» **Assigned task**
Where the word "MTRKNMLRFLLMLSPNFEEKFQESKDPKYLKKHKELEEKIKKYENASDEEFPKFFQEILDKYKKN" occurs in a line of the listing, please copy the line.

» **Extracted records**

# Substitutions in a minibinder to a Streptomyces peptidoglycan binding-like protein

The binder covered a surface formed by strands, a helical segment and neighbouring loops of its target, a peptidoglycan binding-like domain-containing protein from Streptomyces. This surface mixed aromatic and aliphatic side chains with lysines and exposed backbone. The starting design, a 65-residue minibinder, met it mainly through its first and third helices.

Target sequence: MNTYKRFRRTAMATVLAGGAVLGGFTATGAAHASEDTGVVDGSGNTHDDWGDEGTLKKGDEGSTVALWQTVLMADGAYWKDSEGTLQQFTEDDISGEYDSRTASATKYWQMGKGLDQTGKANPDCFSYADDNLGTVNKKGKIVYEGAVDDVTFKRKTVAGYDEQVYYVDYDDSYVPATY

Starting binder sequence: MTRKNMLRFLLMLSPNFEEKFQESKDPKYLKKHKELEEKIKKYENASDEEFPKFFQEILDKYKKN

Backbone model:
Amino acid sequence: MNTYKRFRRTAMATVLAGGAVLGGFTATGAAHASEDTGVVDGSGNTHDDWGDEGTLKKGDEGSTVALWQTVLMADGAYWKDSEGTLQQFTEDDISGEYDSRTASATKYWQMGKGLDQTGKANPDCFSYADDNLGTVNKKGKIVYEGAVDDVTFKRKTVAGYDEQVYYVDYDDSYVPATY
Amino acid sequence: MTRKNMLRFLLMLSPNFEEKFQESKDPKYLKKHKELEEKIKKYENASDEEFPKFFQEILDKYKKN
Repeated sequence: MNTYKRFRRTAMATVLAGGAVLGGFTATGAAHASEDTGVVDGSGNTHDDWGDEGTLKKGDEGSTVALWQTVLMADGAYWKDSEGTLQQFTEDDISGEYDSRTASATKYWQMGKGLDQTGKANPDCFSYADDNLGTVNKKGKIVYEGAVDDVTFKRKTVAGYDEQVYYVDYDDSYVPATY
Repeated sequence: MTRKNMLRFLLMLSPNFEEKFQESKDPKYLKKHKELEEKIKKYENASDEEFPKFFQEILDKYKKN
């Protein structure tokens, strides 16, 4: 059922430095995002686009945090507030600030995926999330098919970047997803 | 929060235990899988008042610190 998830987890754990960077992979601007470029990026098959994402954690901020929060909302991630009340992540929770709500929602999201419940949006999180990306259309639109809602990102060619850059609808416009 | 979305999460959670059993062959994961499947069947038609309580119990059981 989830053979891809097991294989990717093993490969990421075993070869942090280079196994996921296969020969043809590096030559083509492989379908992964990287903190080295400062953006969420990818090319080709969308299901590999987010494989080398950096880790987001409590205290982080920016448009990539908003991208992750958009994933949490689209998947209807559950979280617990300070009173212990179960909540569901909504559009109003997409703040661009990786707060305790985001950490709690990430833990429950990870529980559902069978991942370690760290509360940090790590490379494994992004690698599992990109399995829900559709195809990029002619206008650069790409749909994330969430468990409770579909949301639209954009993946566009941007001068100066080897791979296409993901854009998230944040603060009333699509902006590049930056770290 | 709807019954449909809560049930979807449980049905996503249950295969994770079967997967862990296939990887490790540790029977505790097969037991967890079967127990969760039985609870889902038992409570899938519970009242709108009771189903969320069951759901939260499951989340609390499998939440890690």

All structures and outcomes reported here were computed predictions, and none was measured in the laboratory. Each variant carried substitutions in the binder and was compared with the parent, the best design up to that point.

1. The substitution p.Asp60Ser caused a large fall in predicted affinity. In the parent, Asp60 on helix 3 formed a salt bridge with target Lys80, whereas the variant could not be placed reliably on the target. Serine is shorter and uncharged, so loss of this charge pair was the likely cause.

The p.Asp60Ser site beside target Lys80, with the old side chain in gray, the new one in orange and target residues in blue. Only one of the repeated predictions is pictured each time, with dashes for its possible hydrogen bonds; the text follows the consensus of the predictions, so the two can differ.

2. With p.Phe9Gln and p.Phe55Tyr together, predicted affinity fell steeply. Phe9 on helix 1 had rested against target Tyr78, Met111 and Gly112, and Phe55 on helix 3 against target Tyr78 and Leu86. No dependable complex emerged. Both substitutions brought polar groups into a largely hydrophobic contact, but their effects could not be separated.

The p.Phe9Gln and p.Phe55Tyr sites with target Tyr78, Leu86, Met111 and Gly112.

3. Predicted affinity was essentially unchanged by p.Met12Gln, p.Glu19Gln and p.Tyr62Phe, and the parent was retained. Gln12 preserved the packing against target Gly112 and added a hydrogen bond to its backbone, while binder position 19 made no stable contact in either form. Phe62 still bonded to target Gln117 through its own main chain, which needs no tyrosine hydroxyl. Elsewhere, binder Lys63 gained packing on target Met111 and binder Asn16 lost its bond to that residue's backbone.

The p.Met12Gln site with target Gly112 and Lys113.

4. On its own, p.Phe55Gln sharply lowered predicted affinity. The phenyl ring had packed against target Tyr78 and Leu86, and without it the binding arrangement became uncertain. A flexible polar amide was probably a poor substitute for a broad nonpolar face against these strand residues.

--

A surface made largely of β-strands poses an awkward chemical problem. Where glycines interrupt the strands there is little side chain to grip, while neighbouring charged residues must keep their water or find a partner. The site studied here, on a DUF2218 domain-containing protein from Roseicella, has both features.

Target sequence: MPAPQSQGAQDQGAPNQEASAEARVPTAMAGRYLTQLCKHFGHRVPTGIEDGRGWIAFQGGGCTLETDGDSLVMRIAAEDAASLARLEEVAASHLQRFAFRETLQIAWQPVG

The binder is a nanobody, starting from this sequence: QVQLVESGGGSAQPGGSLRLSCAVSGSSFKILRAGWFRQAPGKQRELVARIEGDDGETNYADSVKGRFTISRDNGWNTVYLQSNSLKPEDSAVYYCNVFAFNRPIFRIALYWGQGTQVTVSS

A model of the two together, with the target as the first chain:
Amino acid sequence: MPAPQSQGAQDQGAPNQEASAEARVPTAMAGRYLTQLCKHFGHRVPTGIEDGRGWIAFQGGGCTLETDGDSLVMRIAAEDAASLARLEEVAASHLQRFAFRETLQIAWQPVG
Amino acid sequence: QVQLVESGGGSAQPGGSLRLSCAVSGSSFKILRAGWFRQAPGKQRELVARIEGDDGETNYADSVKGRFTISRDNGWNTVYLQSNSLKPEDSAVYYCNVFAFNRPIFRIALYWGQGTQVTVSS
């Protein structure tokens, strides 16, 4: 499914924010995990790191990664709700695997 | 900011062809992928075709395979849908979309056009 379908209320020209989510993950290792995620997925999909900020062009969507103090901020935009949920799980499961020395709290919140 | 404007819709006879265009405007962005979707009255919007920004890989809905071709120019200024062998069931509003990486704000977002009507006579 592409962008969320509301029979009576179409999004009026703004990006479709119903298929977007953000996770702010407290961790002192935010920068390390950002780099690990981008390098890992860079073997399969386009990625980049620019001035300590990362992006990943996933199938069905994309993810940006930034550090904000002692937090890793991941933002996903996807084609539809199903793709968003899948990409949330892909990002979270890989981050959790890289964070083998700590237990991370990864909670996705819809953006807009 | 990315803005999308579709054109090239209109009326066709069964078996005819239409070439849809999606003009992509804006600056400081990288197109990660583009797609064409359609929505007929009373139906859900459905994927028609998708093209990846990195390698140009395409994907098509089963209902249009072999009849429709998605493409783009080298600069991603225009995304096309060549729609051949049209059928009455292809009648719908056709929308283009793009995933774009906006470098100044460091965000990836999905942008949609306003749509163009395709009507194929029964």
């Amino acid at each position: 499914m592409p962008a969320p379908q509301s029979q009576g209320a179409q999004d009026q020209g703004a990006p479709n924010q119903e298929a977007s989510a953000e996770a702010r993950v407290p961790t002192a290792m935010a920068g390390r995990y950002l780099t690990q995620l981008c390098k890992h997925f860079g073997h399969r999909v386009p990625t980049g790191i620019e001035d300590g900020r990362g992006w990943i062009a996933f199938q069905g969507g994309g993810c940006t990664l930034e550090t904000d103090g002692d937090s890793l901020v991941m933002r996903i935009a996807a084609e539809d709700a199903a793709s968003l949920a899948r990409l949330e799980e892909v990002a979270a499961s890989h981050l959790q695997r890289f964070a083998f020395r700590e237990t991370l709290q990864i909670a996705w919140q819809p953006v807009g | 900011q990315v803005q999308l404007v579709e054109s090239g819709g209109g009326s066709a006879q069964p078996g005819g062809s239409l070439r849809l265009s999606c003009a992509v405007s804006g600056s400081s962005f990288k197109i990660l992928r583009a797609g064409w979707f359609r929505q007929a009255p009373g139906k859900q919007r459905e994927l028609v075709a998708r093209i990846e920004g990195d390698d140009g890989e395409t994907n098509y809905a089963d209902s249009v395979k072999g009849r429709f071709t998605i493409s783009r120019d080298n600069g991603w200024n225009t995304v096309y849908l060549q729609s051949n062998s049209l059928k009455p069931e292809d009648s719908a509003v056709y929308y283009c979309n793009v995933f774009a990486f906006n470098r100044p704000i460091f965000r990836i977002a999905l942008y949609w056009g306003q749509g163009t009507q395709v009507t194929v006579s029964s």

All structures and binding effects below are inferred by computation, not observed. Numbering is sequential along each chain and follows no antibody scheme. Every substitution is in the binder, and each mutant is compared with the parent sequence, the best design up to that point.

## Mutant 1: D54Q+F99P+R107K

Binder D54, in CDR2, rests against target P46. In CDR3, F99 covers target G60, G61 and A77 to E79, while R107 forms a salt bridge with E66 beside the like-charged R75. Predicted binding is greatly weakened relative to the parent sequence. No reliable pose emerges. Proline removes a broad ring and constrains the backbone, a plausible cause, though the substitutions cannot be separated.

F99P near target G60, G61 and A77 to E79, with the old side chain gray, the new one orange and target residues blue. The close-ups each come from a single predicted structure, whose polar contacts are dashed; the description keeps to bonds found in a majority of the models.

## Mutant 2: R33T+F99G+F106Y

» **Solution for this problem**
Starting binder sequence: MTRKNMLRFLLMLSPNFEEKFQESKDPKYLKKHKELEEKIKKYENASDEEFPKFFQEILDKYKKN
Amino acid sequence: MTRKNMLRFLLMLSPNFEEKFQESKDPKYLKKHKELEEKIKKYENASDEEFPKFFQEILDKYKKN
Repeated sequence: MTRKNMLRFLLMLSPNFEEKFQESKDPKYLKKHKELEEKIKKYENASDEEFPKFFQEILDKYKKN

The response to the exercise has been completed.